TROST: Von diesen 80 Millionen beträgt der Lizenzanteil 60 Millionen – Fußball-EM und Olympische Spiele inbegriffen. Die Redaktion besteht aus 105 Mitarbeitern, davon sind 45 Journalisten – und die sind für 3000 Stunden Sport im Einser und 365 Tage Sport+ rund um die Uhr zuständig. Was uns von Privatsendern auch unterscheidet: Sie berichten über vielleicht fünf Sportarten, wir über 70.

Angenommen, Sie würden die 60 Millionen in ein Lizenzprodukt stecken: Was wäre das?
TROST: Manche Dinge könnten wir als Öffentlich-Rechtliche gar nicht kaufen, das wird nur hinter einer Paywall angeboten. Aber nehmen wir die Premier League: Für ein Spitzenspiel würde man ein paar 100.000 Euro pro Match zahlen, damit kann man auch die komplette 2. Fußballliga produzieren. Oder Super Bowl. Da muss man sich fragen, ob man US-amerikanische Spitzenprofis zeigt oder ehrgeizige österreichische Amateure im Austrian Bowl. Da haben zuletzt 40.000 zugeschaut (den Super Bowl sahen im Schnitt 80.000 auf Puls 4, Anm. der Redaktion).
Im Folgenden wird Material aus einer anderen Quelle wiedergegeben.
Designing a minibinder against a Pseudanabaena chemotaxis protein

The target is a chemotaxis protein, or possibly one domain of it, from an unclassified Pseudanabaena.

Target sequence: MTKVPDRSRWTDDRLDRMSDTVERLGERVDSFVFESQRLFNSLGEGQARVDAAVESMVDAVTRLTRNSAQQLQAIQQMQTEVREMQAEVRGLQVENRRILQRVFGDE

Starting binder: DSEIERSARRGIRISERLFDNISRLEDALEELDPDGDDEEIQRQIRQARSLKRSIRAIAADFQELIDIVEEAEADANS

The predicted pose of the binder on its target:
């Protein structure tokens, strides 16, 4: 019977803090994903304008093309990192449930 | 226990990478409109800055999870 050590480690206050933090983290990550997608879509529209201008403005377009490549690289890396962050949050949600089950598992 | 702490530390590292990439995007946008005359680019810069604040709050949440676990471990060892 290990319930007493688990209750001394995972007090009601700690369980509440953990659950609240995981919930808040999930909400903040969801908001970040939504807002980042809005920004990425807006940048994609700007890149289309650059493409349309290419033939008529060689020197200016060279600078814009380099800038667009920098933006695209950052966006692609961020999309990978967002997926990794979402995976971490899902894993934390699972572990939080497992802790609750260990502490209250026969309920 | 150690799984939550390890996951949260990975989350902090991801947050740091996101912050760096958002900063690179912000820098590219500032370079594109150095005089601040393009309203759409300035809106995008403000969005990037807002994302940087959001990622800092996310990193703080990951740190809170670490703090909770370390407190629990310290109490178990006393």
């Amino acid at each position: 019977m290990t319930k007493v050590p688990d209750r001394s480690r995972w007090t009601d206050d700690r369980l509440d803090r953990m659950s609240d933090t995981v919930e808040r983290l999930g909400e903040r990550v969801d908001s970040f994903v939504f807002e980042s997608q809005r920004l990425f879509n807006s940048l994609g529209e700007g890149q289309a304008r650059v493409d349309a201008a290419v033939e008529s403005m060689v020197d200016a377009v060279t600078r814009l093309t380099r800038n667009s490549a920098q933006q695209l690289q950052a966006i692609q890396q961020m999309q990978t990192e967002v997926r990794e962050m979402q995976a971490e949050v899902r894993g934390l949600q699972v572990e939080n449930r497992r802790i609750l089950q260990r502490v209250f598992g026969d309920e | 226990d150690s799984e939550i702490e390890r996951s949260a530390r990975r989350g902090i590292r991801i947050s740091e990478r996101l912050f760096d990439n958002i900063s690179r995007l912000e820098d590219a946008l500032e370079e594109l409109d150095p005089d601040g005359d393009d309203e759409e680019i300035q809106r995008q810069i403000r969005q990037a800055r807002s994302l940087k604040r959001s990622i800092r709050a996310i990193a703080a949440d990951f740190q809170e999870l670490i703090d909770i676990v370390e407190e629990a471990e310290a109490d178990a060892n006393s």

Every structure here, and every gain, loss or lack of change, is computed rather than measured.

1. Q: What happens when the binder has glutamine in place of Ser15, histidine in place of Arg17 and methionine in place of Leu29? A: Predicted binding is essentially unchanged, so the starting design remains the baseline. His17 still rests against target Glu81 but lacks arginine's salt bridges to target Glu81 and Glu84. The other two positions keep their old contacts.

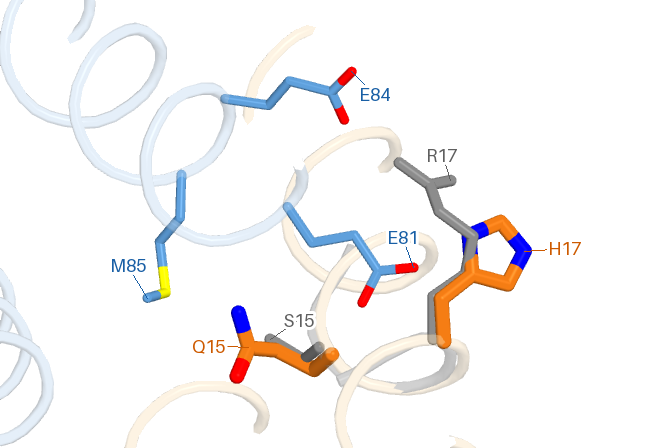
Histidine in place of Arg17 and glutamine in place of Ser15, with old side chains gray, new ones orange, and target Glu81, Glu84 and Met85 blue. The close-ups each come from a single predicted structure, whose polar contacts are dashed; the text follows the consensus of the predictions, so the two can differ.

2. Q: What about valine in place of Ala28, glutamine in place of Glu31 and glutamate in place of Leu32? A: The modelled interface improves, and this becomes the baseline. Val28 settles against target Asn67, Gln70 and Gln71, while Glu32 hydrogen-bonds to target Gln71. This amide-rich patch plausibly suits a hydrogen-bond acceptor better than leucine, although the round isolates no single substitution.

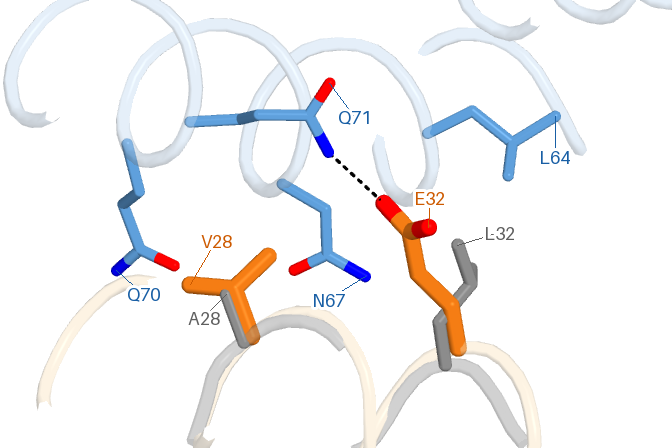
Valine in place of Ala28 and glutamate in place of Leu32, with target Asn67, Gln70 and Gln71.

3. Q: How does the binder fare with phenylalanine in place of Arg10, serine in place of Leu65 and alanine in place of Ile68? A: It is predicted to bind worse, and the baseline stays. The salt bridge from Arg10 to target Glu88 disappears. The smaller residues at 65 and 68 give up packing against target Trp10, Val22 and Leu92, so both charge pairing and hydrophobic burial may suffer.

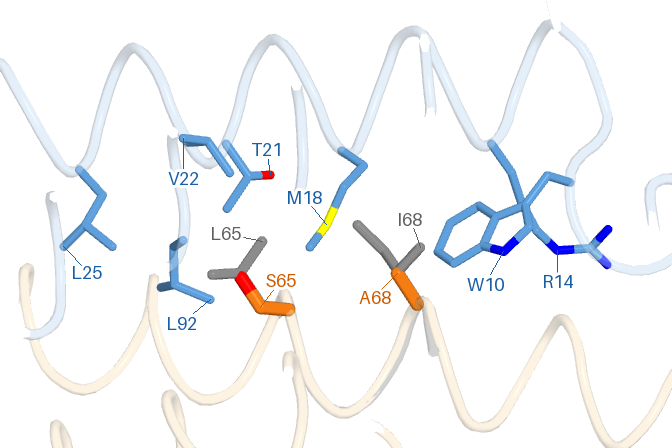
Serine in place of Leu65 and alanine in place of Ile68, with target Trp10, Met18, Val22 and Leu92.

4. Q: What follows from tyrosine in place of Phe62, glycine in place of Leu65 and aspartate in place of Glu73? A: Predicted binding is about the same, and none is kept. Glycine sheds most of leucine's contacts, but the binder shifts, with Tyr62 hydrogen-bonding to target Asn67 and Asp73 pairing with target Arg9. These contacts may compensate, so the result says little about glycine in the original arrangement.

Unsere Aufgabe ist doch eher, dabei zu helfen, Frauen-Fußball, Handball, Basketball und alles andere, was sich in Österreich abspielt, zu entwickeln.

Warum bringen Sie dann die Formel 1, die im deutschen Sprachraum ohnehin allgegenwärtig ist?
TROST: Weil sie funktioniert. Da schauen am Nachmittag zwischen 500.000 und 700.000 Menschen zu, obwohl kein Österreicher mitfährt. Österreich ist in Relation zur Einwohnerzahl weltweit Marktführer, was die Zuschauerzahlen betrifft. Der Vertrag läuft noch dieses Jahr.

Thema Eishockey: Da springt Servus TV nach dieser Saison ab.
TROST: Wir sind sehr interessiert und haben der Liga ein Angebot gemacht. Wir wollen grundsätzlich dabei sein, eventuell mit einem Spiel pro Runde. Vielleicht geht sich in dieser Saison noch das eine oder andere Play-off- oder Finalspiel aus. Mal sehen.

Und internationaler Fußball?
TROST: Bei der Champions League haben wir nicht mitgeboten, bei dieser Preisentwicklung können wir nicht mitgehen. Bei der Europa League sollte es nächste Woche das Ergebnis des Bieterverfahrens geben. Ich bin sehr positiv gestimmt.

Letzte Frage, natürlich etwas scherzhaft: Warum erteilen Sie Ihrem Moderator Rainer Pariasek kein Englisch-Sprechverbot?
TROST: Da bin ich milde gestimmt, auch wenn ein Versprecher wie der mit dem McDempsey in den sozialen Netzwerken durch die Decke geht. Er steht sehr viel und sehr lange vor der Kamera und macht alles autark. Dass da Fehler passieren, ist normal. Sie werden aber auch nachbesprochen. Gott sei Dank sind wir keine Herzchirurgen, dass ein Leben davon abhängt. Wir machen auch regelmäßig Umfragen mit einem hohen Sample – in denen ist Rainer Pariasek von der Popularität her vorne dabei.